- _WHAT THE TASK REQUIRES_
Give the number of lines in the records below that include "computed", and nothing more.

-- RECORDS SHOWN follows --

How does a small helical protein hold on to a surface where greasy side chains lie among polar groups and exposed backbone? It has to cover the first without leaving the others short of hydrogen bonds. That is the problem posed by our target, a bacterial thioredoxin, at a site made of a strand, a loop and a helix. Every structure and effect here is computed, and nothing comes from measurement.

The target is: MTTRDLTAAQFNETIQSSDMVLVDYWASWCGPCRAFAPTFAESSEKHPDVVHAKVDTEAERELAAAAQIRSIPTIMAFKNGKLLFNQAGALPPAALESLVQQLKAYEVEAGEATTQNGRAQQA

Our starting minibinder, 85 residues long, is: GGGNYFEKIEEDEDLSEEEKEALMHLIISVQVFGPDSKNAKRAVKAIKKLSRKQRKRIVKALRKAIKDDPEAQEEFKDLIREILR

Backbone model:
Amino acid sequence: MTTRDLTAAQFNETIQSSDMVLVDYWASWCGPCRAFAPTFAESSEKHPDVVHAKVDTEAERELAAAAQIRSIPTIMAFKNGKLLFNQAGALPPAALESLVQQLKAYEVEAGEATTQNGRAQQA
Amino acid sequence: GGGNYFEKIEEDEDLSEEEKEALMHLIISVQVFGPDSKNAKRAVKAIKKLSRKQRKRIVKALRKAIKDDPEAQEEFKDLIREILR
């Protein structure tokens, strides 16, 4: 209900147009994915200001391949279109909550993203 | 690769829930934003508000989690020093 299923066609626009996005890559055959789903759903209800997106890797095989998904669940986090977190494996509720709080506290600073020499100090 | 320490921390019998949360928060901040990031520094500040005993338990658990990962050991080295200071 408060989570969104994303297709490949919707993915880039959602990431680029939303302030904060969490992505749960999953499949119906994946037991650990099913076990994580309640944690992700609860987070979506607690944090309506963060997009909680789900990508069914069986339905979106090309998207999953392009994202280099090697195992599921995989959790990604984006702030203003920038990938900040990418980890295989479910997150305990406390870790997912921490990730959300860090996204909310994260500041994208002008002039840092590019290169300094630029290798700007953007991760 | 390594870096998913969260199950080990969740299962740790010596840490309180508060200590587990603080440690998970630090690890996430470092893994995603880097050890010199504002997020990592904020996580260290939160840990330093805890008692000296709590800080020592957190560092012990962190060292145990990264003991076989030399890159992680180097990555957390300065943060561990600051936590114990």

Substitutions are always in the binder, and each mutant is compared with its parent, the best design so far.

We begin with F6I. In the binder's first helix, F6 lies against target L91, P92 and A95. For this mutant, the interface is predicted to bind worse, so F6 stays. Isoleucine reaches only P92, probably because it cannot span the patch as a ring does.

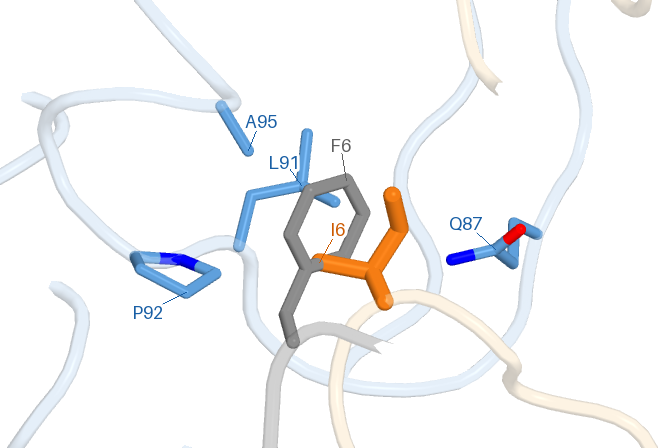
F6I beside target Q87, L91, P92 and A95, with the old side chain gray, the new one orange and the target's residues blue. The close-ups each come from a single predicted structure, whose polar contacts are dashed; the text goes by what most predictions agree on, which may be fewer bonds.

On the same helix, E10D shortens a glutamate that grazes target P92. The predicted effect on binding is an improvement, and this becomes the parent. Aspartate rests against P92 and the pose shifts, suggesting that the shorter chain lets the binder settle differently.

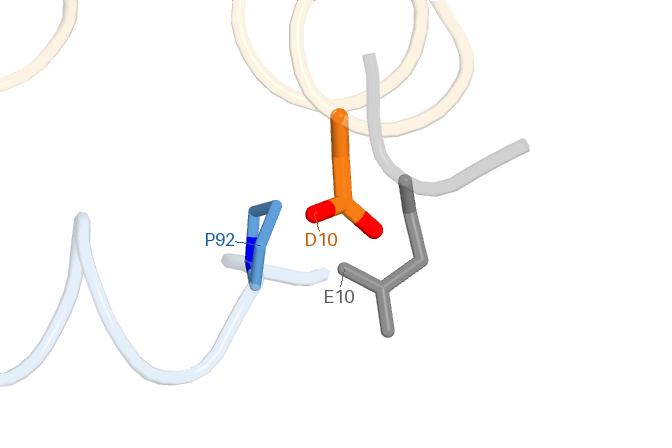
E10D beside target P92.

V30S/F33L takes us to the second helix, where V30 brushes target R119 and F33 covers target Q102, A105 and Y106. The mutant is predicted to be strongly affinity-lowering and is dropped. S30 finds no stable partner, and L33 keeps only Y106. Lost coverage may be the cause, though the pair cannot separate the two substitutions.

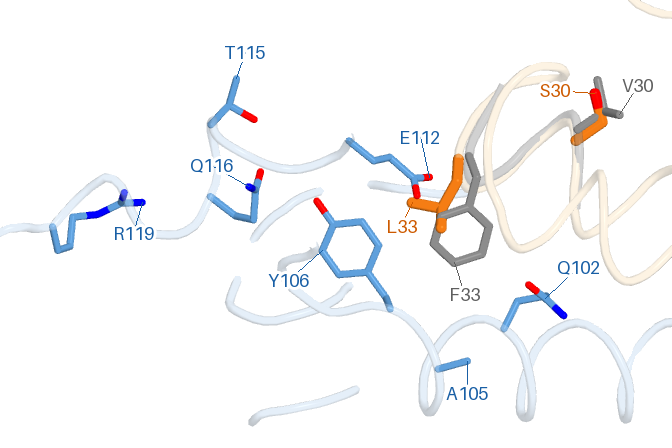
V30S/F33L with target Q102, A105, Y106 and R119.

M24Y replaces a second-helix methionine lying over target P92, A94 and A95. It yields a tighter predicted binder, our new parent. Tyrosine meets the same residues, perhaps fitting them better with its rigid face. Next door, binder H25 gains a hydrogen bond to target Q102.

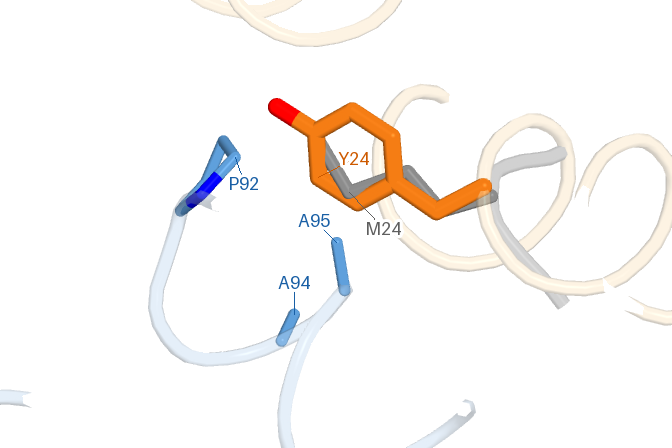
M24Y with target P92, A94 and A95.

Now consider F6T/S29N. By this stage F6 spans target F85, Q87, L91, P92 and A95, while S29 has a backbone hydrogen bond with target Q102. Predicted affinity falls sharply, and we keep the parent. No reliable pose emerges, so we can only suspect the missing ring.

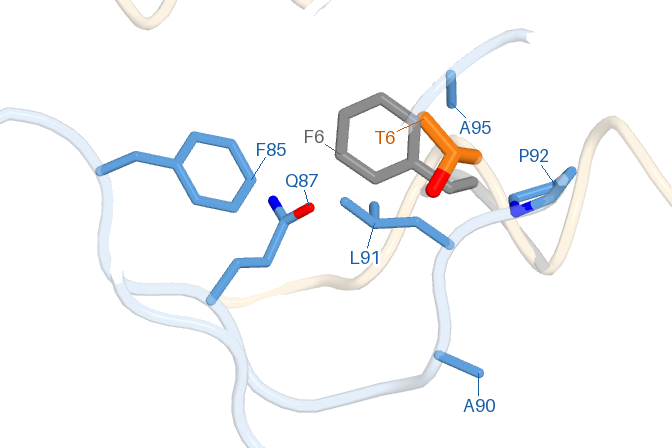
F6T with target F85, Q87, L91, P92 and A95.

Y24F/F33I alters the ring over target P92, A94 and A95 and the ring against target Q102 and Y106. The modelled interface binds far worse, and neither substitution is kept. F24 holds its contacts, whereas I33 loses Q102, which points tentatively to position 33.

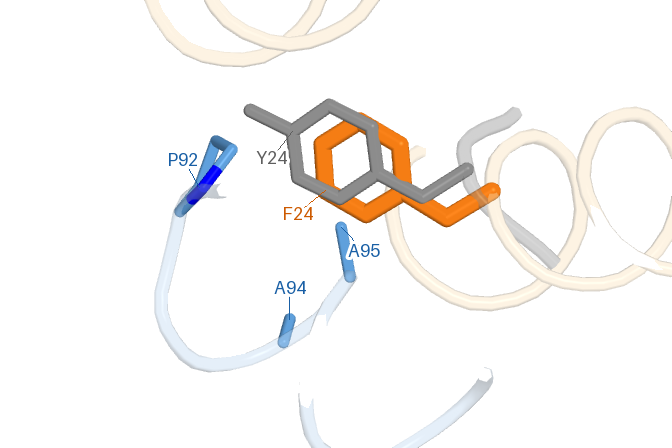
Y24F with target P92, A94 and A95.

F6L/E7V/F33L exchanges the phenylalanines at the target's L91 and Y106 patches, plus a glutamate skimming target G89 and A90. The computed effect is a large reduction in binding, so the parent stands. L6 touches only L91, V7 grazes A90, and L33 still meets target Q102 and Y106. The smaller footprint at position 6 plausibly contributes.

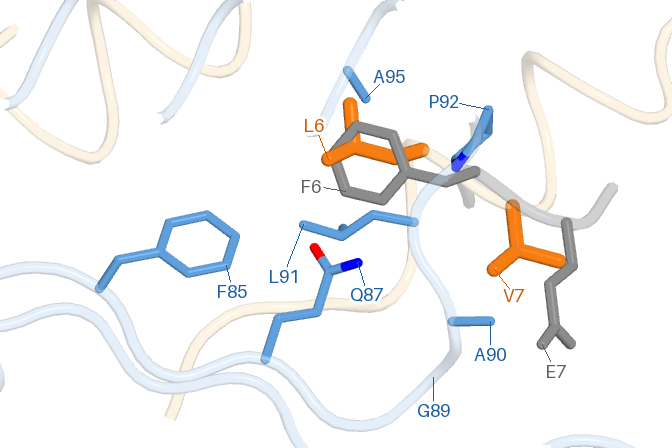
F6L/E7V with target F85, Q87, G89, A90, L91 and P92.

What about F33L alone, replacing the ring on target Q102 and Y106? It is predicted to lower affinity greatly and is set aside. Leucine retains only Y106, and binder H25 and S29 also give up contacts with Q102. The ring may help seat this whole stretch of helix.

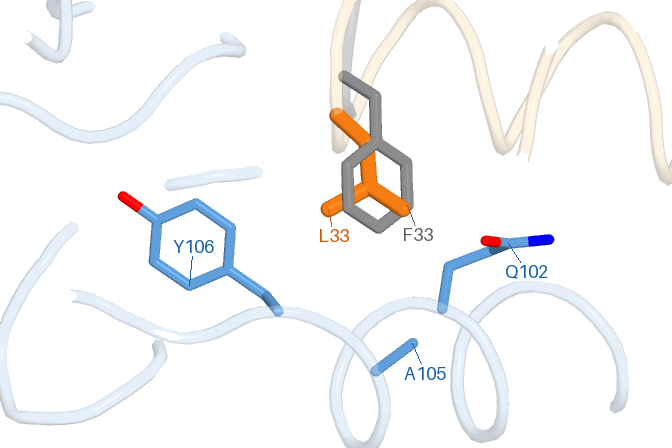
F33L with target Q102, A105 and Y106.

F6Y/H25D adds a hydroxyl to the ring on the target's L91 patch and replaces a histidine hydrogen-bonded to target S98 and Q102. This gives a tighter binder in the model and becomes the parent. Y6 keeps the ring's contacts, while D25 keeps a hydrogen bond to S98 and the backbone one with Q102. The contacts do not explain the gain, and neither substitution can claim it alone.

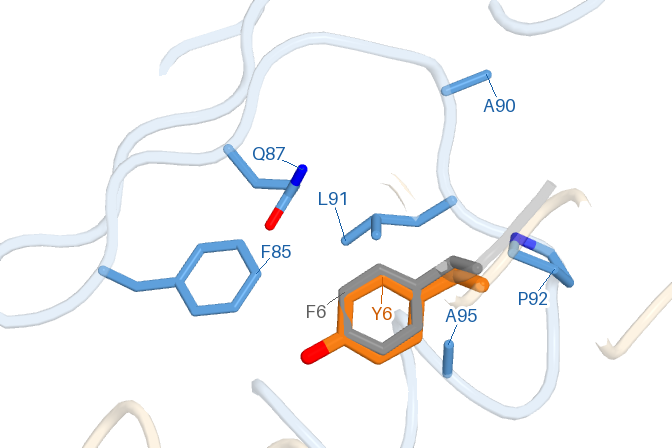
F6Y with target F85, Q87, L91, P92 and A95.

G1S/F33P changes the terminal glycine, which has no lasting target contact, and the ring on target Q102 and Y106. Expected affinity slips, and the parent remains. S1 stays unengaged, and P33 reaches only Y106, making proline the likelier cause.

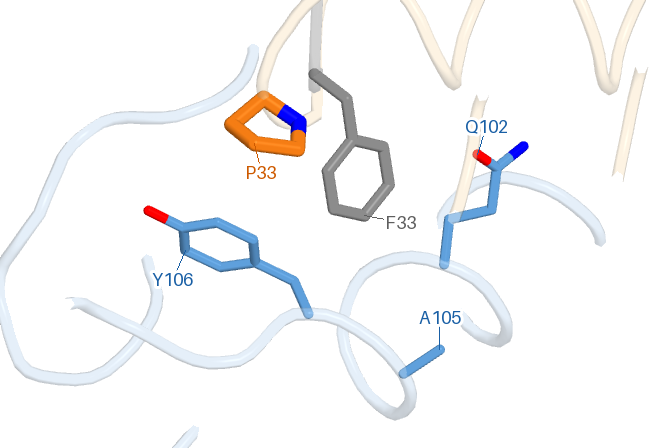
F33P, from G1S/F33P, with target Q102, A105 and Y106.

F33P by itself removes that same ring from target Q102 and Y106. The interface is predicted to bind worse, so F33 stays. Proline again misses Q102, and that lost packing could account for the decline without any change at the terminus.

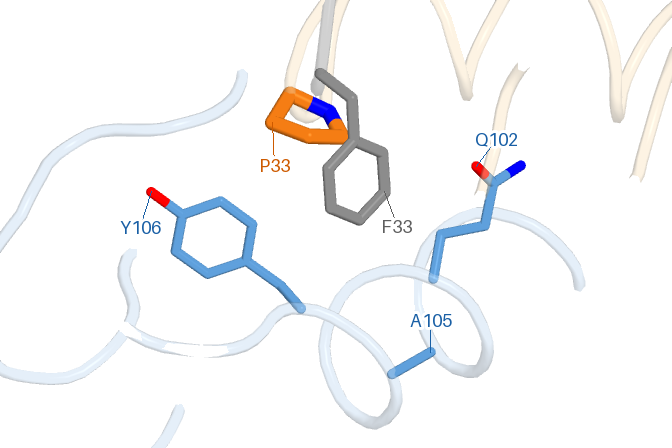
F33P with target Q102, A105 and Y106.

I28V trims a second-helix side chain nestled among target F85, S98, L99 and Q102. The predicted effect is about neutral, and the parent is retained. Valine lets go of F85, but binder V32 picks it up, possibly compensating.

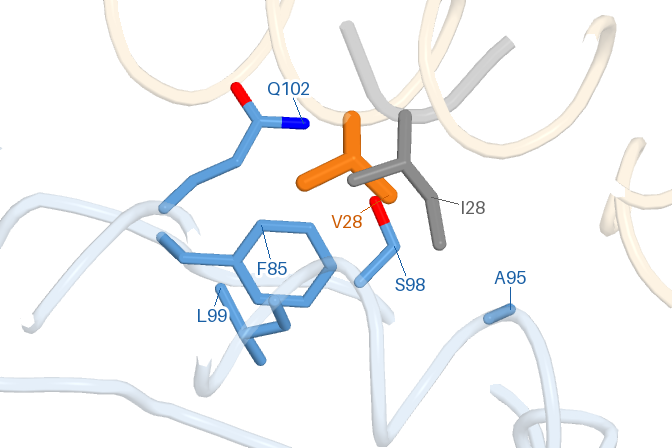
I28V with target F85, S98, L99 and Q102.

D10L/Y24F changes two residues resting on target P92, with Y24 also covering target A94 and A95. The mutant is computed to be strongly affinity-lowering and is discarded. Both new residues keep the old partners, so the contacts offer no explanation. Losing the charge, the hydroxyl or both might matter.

-- RECORDS SHOWN concluded --

- _SOLUTION_
3